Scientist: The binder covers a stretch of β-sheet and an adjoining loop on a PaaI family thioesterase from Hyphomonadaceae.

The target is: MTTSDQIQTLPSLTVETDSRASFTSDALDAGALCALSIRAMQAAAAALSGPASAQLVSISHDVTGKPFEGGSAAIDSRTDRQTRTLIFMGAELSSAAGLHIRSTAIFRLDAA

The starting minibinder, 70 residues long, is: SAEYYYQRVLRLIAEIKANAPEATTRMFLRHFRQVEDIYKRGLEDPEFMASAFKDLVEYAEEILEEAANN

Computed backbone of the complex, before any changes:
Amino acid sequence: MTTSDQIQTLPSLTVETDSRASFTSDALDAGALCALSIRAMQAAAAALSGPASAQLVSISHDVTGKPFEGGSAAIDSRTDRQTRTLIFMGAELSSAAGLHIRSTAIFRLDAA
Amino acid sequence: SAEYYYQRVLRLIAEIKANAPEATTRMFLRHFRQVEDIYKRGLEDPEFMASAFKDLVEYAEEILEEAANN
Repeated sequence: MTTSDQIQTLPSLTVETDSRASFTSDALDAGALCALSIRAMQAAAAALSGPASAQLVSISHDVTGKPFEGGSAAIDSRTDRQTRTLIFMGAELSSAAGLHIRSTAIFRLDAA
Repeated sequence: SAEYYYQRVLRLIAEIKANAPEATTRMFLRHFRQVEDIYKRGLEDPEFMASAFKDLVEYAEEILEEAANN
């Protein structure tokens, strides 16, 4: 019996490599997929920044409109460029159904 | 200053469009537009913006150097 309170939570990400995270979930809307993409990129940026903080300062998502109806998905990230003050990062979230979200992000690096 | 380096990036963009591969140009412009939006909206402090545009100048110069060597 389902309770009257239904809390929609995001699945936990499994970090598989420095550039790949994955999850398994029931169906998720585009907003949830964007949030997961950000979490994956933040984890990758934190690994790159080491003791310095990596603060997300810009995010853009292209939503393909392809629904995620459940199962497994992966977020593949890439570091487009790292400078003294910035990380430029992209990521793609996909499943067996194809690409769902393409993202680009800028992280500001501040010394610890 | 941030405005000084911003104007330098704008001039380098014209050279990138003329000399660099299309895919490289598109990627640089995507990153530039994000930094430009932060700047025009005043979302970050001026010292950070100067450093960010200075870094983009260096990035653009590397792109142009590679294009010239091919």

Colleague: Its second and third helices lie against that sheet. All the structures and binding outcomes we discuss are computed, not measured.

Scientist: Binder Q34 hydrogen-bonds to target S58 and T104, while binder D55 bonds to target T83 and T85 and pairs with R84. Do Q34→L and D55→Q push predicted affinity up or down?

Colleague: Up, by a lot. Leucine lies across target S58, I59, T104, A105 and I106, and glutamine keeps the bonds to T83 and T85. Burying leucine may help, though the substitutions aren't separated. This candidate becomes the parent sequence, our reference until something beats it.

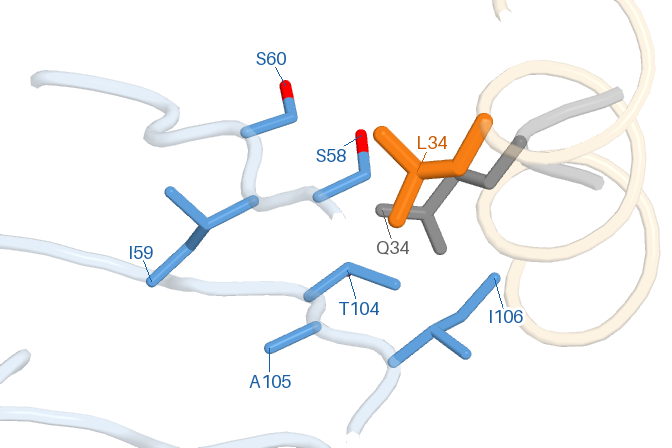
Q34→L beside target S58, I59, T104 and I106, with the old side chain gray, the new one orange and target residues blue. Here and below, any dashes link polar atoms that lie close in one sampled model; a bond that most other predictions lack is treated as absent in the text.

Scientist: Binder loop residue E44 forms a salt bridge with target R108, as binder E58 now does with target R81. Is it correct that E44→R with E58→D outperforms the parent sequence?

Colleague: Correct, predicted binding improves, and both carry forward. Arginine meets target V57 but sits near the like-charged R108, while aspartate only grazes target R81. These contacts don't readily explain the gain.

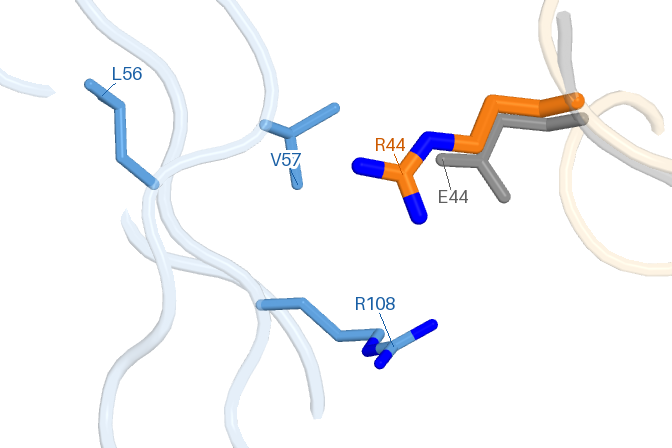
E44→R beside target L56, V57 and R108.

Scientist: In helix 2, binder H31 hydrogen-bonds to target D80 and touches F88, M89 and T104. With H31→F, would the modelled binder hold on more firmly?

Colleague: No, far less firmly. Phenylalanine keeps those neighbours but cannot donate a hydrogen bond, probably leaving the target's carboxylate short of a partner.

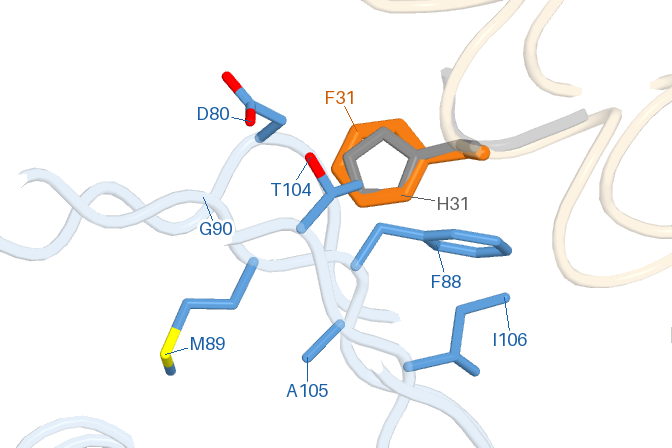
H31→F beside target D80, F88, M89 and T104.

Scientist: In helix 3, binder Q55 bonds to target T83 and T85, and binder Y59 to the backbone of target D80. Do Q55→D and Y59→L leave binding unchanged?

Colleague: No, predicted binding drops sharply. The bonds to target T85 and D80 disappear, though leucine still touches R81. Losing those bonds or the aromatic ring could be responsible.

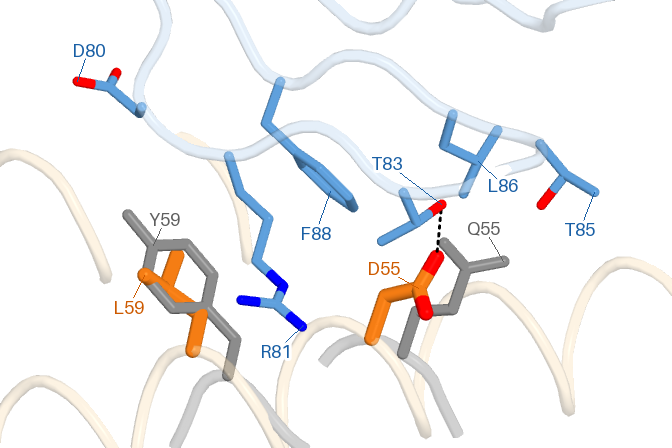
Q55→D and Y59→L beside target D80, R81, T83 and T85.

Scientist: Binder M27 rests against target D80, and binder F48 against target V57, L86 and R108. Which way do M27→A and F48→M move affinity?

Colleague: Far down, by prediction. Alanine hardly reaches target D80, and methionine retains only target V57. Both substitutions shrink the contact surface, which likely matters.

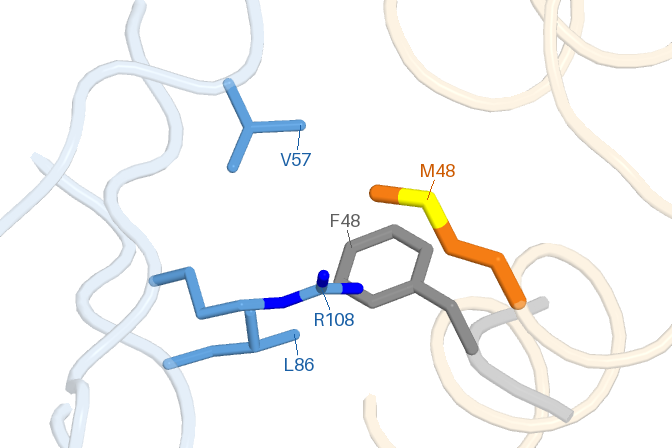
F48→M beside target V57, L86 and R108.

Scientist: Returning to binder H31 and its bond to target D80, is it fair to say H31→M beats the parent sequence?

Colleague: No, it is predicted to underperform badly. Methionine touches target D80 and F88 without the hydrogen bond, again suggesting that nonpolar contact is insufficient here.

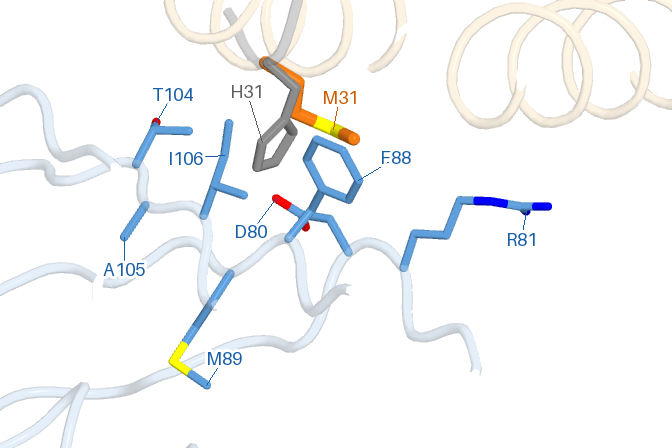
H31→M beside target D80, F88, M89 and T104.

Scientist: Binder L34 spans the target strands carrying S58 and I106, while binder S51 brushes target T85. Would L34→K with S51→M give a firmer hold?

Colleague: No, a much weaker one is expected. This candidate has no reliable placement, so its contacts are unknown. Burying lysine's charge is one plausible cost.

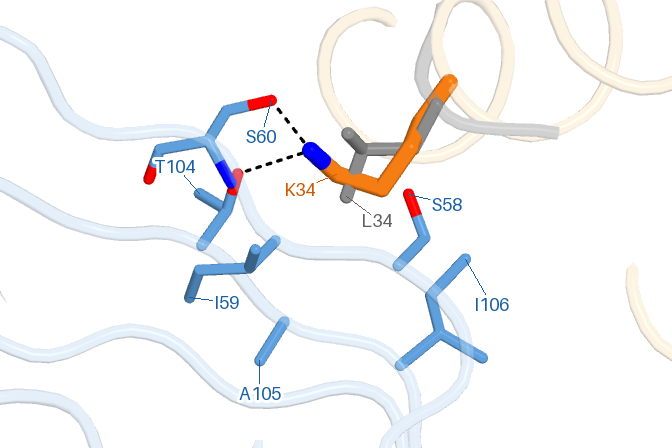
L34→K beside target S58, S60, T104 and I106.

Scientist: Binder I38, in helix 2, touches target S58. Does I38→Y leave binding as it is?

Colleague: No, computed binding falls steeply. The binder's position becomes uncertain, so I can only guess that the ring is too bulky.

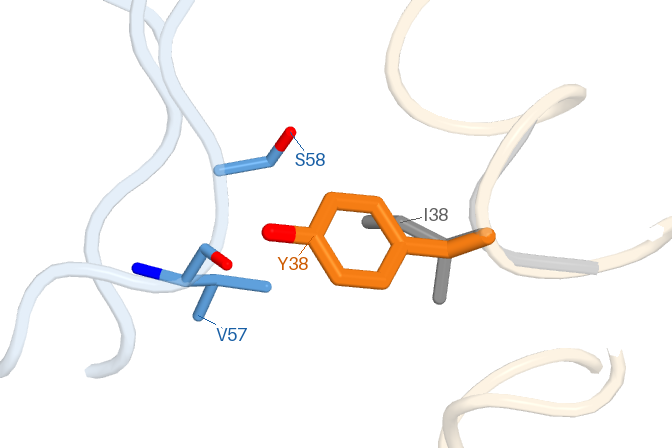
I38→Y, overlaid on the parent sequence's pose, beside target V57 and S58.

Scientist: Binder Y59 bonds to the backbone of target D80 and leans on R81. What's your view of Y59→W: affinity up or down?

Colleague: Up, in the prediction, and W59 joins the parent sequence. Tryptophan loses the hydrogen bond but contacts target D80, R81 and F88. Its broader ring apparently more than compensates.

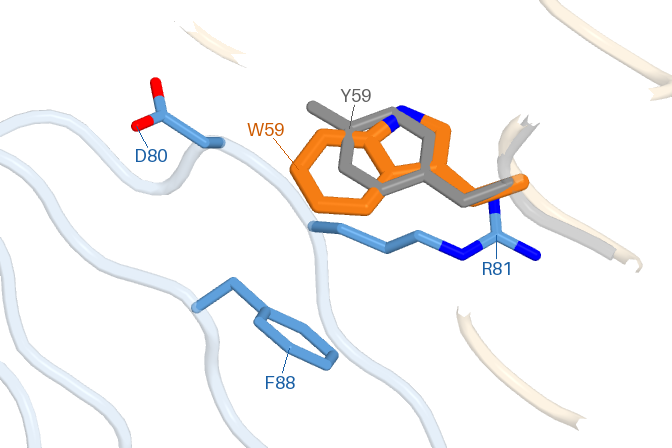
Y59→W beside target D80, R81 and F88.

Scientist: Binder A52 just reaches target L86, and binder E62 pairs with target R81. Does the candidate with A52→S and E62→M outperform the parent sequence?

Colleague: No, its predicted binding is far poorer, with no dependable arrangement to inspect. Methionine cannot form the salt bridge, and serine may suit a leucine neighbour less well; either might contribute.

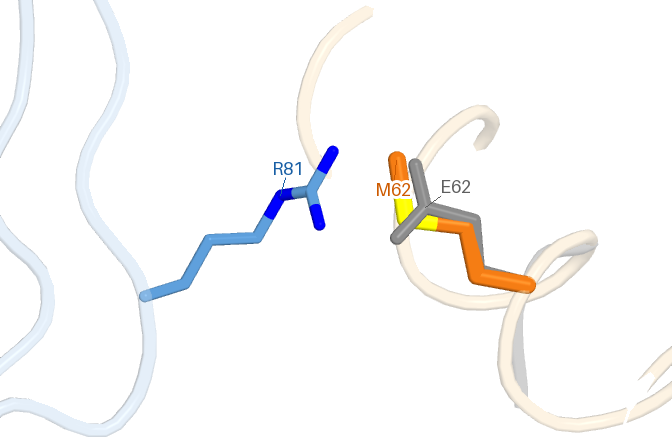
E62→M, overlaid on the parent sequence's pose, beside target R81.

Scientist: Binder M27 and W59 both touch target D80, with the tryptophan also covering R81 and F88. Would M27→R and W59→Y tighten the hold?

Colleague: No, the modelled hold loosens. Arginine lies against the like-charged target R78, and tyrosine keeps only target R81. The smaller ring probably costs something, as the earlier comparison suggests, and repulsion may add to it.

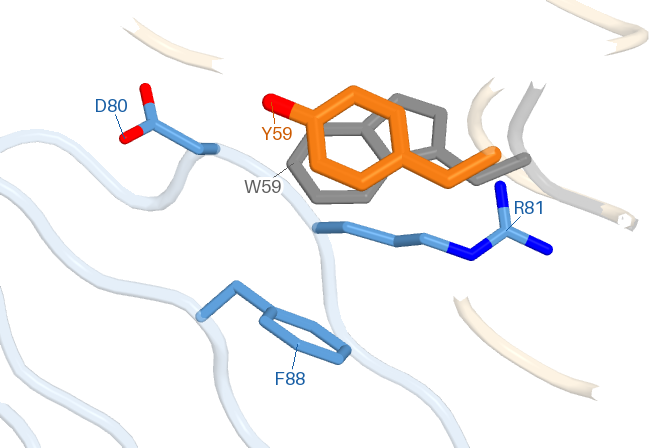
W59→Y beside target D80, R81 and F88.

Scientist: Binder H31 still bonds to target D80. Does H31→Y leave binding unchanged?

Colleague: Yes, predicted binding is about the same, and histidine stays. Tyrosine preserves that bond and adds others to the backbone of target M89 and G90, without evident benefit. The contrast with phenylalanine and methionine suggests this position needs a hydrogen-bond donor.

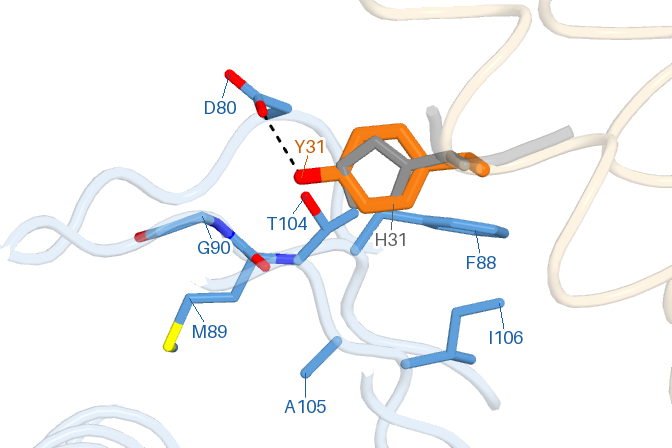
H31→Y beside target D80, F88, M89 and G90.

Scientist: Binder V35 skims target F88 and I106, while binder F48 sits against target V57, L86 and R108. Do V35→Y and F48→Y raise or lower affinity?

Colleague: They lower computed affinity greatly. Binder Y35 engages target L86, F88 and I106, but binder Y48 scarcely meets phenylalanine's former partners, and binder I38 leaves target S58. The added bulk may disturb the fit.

[TASK PROMPT] Copy only the lines above from the one containing "E44→R beside target L56, V57 and R108." through the one containing "I38→Y, overlaid on", both included. Leave out the pictures.

[SOLUTION TO THIS PROBLEM]
E44→R beside target L56, V57 and R108.

Scientist: In helix 2, binder H31 hydrogen-bonds to target D80 and touches F88, M89 and T104. With H31→F, would the modelled binder hold on more firmly?

Colleague: No, far less firmly. Phenylalanine keeps those neighbours but cannot donate a hydrogen bond, probably leaving the target's carboxylate short of a partner.

H31→F beside target D80, F88, M89 and T104.

Scientist: In helix 3, binder Q55 bonds to target T83 and T85, and binder Y59 to the backbone of target D80. Do Q55→D and Y59→L leave binding unchanged?

Colleague: No, predicted binding drops sharply. The bonds to target T85 and D80 disappear, though leucine still touches R81. Losing those bonds or the aromatic ring could be responsible.

Q55→D and Y59→L beside target D80, R81, T83 and T85.

Scientist: Binder M27 rests against target D80, and binder F48 against target V57, L86 and R108. Which way do M27→A and F48→M move affinity?

Colleague: Far down, by prediction. Alanine hardly reaches target D80, and methionine retains only target V57. Both substitutions shrink the contact surface, which likely matters.

F48→M beside target V57, L86 and R108.

Scientist: Returning to binder H31 and its bond to target D80, is it fair to say H31→M beats the parent sequence?

Colleague: No, it is predicted to underperform badly. Methionine touches target D80 and F88 without the hydrogen bond, again suggesting that nonpolar contact is insufficient here.

H31→M beside target D80, F88, M89 and T104.

Scientist: Binder L34 spans the target strands carrying S58 and I106, while binder S51 brushes target T85. Would L34→K with S51→M give a firmer hold?

Colleague: No, a much weaker one is expected. This candidate has no reliable placement, so its contacts are unknown. Burying lysine's charge is one plausible cost.

L34→K beside target S58, S60, T104 and I106.

Scientist: Binder I38, in helix 2, touches target S58. Does I38→Y leave binding as it is?

Colleague: No, computed binding falls steeply. The binder's position becomes uncertain, so I can only guess that the ring is too bulky.

I38→Y, overlaid on the parent sequence's pose, beside target V57 and S58.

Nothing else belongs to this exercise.